Signing as George G. Ionescu or G. G. I., he made his poetry debut in the Bârlad newspaper Paloda and in Bogdan Petriceicu Hasdeu's Revista nouă. His first published work appeared in 1887, the year he graduated from a local gymnasium. He took the pen name George Tutoveanu in 1898, continuing to use it for the rest of his career. A tireless promoter of culture in his birthplace, he edited a number of newspapers and magazines: Făt-Frumos (1904), together with Emil Gârleanu; Florile Dalbe (1918), with Vasile Voiculescu and Tudor Pamfile; Graiul Nostru (1925), the publication of Academia Bârlădeană; Scrisul Nostru (1925) and Moldova (1931). His work appeared in numerous periodicals, among them Convorbiri Literare, Cosânzeana, Cele trei Crișuri, Familia, Junimea literară, Însemnări literare, Literatura și arta română, Luceafărul, Noua revistă română, Paloda literară, Revista idealistă, Sămănătorul, Tânărul scriitor and Viața Românească.

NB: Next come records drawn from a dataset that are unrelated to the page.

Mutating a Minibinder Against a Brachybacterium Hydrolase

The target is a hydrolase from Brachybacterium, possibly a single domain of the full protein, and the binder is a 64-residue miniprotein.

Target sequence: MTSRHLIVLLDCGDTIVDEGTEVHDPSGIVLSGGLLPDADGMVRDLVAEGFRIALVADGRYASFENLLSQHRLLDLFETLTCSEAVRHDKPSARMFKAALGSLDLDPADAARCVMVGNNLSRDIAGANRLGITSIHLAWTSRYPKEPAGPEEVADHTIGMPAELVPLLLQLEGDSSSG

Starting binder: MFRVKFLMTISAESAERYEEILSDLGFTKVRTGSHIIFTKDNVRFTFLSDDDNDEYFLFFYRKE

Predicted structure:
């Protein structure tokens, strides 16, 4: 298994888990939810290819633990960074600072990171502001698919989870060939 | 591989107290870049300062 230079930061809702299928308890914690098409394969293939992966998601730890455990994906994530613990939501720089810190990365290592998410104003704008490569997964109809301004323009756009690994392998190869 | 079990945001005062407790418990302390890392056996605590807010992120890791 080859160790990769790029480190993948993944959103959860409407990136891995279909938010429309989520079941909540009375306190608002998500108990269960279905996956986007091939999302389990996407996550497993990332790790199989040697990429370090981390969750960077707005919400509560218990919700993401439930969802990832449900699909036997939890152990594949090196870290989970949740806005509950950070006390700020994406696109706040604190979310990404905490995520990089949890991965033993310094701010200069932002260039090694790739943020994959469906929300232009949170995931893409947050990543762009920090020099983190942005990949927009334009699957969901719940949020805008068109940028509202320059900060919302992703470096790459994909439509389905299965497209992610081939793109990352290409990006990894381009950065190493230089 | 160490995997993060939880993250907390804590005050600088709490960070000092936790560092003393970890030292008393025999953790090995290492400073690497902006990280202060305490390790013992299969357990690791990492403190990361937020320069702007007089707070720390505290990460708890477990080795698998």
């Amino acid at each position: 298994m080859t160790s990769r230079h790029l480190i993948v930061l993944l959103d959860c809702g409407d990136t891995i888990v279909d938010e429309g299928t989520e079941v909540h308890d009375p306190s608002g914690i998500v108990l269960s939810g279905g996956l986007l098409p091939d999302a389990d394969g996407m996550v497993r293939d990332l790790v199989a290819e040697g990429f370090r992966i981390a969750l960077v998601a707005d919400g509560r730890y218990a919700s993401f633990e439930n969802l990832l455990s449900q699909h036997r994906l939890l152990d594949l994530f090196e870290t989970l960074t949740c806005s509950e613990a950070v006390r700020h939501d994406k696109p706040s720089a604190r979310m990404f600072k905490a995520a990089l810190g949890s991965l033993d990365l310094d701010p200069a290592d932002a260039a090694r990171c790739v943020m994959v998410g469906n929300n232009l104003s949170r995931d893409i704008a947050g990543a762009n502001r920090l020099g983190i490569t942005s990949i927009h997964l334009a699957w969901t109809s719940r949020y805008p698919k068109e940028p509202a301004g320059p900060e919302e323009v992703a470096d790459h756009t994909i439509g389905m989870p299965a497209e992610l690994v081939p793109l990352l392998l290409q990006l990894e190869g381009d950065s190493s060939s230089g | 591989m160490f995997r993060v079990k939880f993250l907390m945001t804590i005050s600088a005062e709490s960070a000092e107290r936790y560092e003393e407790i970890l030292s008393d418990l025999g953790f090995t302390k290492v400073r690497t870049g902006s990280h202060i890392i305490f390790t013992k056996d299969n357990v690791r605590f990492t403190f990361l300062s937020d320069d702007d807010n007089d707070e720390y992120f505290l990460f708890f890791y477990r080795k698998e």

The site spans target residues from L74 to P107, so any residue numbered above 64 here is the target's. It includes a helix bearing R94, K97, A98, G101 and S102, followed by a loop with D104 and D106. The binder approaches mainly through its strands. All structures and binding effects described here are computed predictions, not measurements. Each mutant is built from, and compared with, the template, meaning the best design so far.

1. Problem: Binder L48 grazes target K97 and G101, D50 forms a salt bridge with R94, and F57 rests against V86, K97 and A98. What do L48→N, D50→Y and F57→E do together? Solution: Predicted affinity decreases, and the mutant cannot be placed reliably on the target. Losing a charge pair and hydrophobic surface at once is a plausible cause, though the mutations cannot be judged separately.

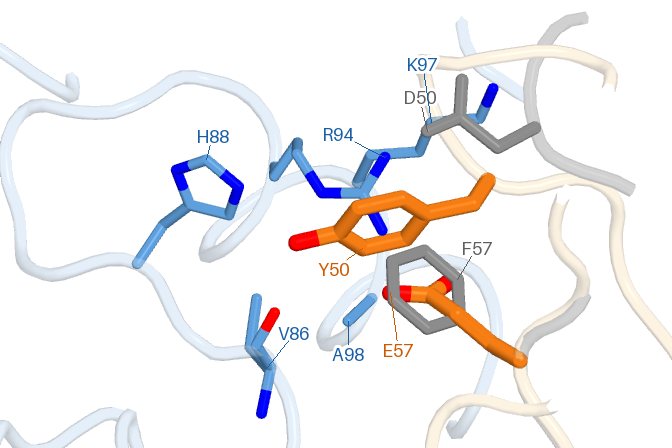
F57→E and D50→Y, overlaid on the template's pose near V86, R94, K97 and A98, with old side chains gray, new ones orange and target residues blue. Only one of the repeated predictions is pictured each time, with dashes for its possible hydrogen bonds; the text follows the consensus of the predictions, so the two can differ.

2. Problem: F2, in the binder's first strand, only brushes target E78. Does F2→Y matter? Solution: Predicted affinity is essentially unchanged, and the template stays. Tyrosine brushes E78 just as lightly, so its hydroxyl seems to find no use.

He helped found several literary magazines: Ion Creangă, Miron Costin, Pagini alese, Revista modernă. A number of Bârlad institutions were founded on Tutoveanu's initiative, including the public library, Academia Bârlădeană (of which he was president) and the Mihai Eminescu cooperative library. He was among the founders of the Romanian Writers' Society in 1909 and was an active participant in the local chapter of the Cultural League for the Unity of All Romanians. During World War I, he was mobilized and sent to Yalta, where he led a troop of Romanian Scouts from Bârlad. In 1929, he joined the short-lived League against Usury. From April 1931 to May 1932, a period coinciding with Nicolae Iorga's time as prime minister, he served as Prefect of Tutova County. Among his achievements was the establishment of some fifty village libraries.

His first volume of poetry, the 1902 Albastru, received the Bene Merenti Order from the ruling House of Hohenzollern. His subsequent books were La arme (1913), Balade (1915), Patria (1924), Poezii alese (1924), Tinereță (1924), Logodnica lui Vifor (1935) and Sonete (1938). His wife died in 1940, leading him to nearly cease writing. Celebrations were held to mark Tutoveanu's 70th birthday in 1942, with an issue of Păstorul Tutovei magazine dedicated to him. In late 1943, during World War II, he temporarily sought refuge at his son's home in Bucharest, but ended up staying mainly in the surrounding countryside, due to Allied bombing. The new communist regime blacklisted his works in 1948. The following year, he married a Romanian-language teacher more concerned about party politics than with his care, and Tutoveanu dedicated a single poem to her. During his final years, he preferred to spend time in his garden. In 1972, his centenary was observed. A primary school in Bârlad has borne his name since 1995.